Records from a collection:
+++
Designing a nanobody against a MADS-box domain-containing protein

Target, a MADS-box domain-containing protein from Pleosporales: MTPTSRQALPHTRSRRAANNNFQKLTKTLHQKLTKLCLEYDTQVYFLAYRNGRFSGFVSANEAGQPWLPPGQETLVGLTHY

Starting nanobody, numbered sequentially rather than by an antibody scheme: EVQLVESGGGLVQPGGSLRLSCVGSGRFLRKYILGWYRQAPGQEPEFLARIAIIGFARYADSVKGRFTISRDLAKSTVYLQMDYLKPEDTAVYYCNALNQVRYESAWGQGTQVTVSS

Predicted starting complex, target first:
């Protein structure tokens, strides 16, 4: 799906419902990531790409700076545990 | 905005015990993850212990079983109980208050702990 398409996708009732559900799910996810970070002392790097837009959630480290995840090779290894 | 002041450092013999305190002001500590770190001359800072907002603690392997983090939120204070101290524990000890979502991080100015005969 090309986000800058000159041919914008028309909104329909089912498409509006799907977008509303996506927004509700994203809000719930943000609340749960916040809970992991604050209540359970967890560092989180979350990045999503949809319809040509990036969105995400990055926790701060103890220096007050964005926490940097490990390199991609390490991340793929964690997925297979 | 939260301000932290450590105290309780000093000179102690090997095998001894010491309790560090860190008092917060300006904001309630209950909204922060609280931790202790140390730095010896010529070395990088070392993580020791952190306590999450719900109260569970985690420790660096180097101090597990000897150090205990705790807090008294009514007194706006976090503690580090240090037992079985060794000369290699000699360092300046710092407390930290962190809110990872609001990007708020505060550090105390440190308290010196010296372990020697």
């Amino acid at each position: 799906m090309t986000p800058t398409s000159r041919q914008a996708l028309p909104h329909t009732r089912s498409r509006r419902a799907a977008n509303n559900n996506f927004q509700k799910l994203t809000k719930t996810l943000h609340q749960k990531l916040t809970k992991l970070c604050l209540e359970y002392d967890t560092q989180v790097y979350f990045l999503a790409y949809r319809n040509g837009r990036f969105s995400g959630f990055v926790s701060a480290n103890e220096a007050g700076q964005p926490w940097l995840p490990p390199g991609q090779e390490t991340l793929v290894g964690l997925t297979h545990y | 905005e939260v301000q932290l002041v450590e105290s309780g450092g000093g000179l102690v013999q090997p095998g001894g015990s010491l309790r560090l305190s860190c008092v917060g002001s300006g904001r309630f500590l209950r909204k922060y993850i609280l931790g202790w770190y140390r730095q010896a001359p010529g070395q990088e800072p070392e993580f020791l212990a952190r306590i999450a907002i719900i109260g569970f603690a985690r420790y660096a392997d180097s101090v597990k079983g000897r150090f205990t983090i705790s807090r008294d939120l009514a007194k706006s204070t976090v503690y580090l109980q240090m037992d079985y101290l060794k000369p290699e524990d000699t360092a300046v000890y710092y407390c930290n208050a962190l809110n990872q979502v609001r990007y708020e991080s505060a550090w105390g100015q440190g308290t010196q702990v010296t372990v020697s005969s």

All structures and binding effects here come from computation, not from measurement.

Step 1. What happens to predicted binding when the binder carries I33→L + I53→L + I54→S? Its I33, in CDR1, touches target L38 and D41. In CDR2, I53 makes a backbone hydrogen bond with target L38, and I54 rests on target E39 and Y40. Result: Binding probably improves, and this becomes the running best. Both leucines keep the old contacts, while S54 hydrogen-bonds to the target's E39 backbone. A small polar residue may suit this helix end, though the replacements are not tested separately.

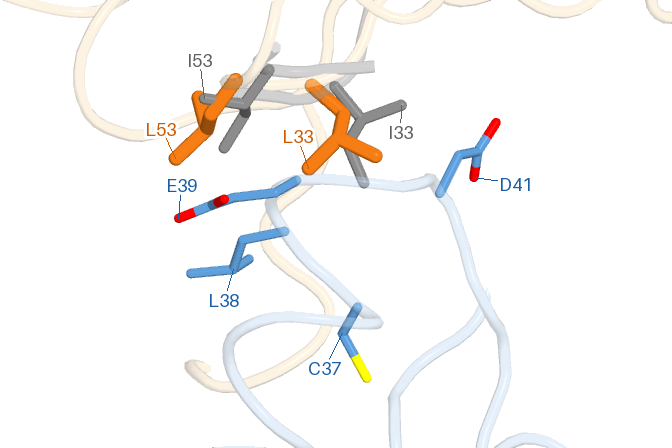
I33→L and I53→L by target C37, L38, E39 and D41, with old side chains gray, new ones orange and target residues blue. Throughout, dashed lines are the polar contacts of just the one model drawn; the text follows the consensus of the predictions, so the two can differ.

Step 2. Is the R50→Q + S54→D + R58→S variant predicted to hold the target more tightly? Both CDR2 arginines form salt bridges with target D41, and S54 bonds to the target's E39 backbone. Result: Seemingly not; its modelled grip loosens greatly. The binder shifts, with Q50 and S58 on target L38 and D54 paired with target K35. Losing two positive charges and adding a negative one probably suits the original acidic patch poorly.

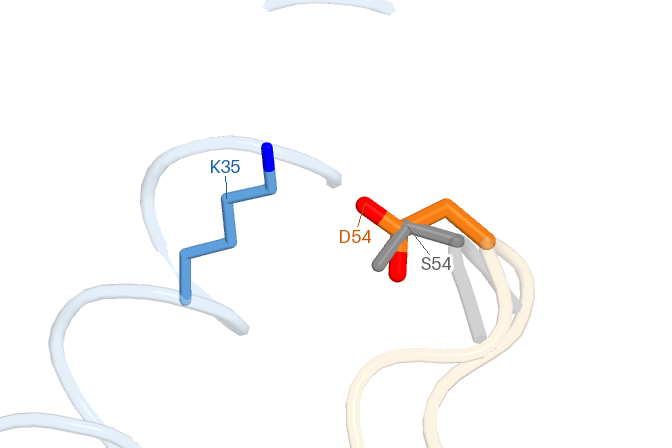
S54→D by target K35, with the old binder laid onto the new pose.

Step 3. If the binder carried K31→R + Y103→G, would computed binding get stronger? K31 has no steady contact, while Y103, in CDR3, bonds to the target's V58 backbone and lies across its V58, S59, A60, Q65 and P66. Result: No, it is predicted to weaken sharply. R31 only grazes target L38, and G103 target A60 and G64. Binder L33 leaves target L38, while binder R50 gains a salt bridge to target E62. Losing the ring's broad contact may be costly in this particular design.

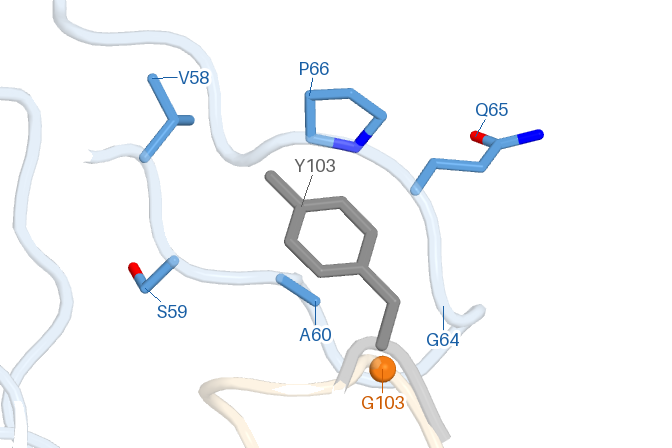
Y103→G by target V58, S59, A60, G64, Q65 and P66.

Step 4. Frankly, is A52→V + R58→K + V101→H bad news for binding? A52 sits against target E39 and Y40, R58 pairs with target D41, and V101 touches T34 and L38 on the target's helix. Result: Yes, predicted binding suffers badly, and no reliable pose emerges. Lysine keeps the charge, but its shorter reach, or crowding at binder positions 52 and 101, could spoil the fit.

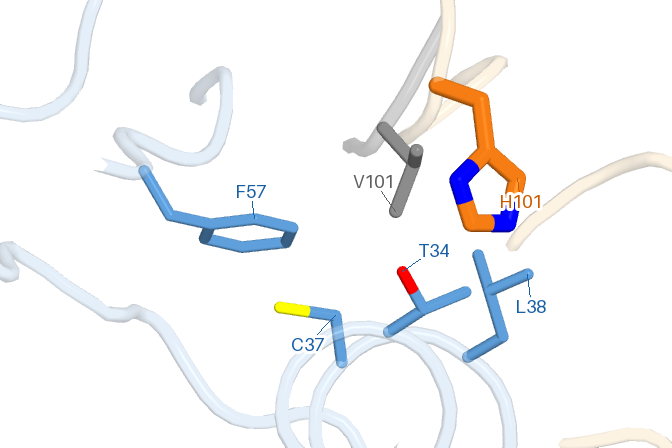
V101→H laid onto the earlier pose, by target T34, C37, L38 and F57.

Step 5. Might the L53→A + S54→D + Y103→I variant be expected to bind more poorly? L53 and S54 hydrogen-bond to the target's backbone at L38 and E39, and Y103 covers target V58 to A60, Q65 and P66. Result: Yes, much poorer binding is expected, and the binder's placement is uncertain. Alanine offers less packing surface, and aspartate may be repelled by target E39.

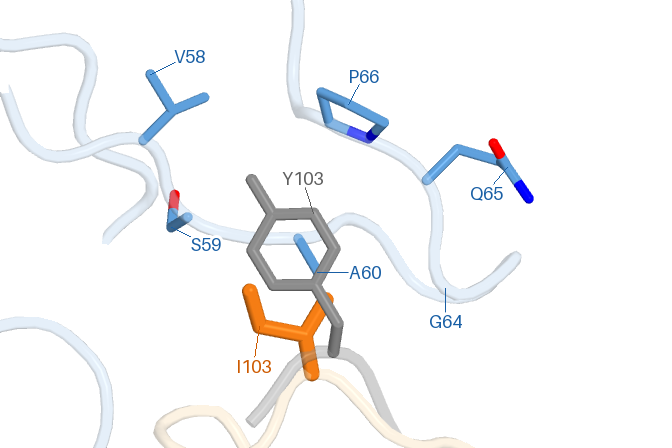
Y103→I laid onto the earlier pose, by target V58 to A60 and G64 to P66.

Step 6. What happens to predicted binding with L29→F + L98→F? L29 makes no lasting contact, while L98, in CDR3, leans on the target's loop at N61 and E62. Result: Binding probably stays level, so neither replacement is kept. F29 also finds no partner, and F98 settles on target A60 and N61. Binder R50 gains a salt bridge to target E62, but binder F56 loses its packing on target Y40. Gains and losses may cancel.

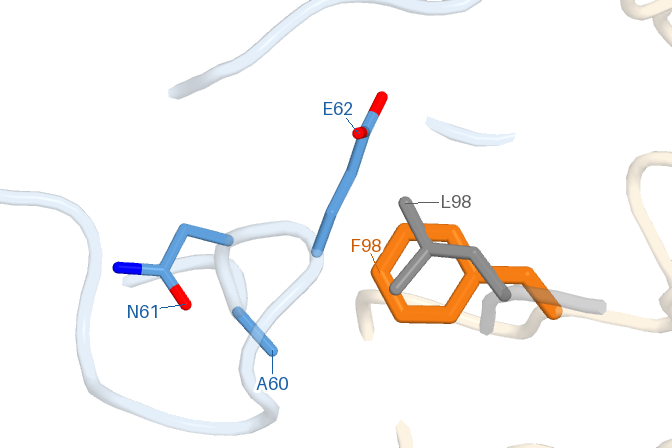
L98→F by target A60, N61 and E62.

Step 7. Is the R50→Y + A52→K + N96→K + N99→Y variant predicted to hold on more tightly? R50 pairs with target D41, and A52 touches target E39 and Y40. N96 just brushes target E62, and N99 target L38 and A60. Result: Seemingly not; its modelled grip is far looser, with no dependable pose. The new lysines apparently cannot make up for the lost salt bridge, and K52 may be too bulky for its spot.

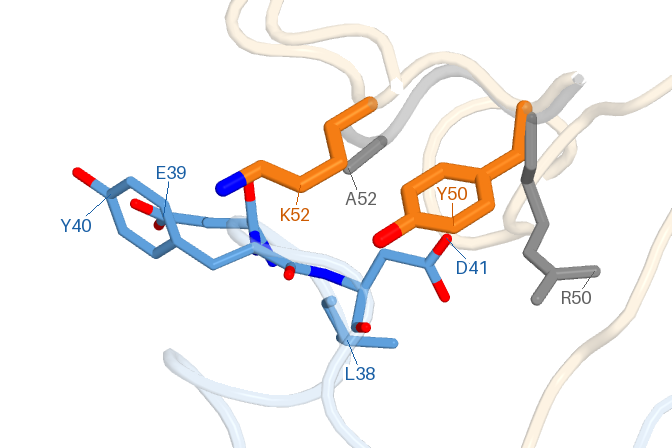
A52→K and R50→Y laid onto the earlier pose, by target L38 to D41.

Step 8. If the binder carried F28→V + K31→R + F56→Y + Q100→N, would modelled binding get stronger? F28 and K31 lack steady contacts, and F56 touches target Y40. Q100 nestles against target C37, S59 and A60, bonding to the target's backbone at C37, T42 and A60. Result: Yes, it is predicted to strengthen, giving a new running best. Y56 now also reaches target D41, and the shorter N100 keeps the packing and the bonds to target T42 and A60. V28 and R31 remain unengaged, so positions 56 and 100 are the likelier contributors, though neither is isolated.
+++
Filter the lines above, keeping and copying those that contain "carried".

Step 3. If the binder carried K31→R + Y103→G, would computed binding get stronger? K31 has no steady contact, while Y103, in CDR3, bonds to the target's V58 backbone and lies across its V58, S59, A60, Q65 and P66. Result: No, it is predicted to weaken sharply. R31 only grazes target L38, and G103 target A60 and G64. Binder L33 leaves target L38, while binder R50 gains a salt bridge to target E62. Losing the ring's broad contact may be costly in this particular design.
Step 8. If the binder carried F28→V + K31→R + F56→Y + Q100→N, would modelled binding get stronger? F28 and K31 lack steady contacts, and F56 touches target Y40. Q100 nestles against target C37, S59 and A60, bonding to the target's backbone at C37, T42 and A60. Result: Yes, it is predicted to strengthen, giving a new running best. Y56 now also reaches target D41, and the shorter N100 keeps the packing and the bonds to target T42 and A60. V28 and R31 remain unengaged, so positions 56 and 100 are the likelier contributors, though neither is isolated.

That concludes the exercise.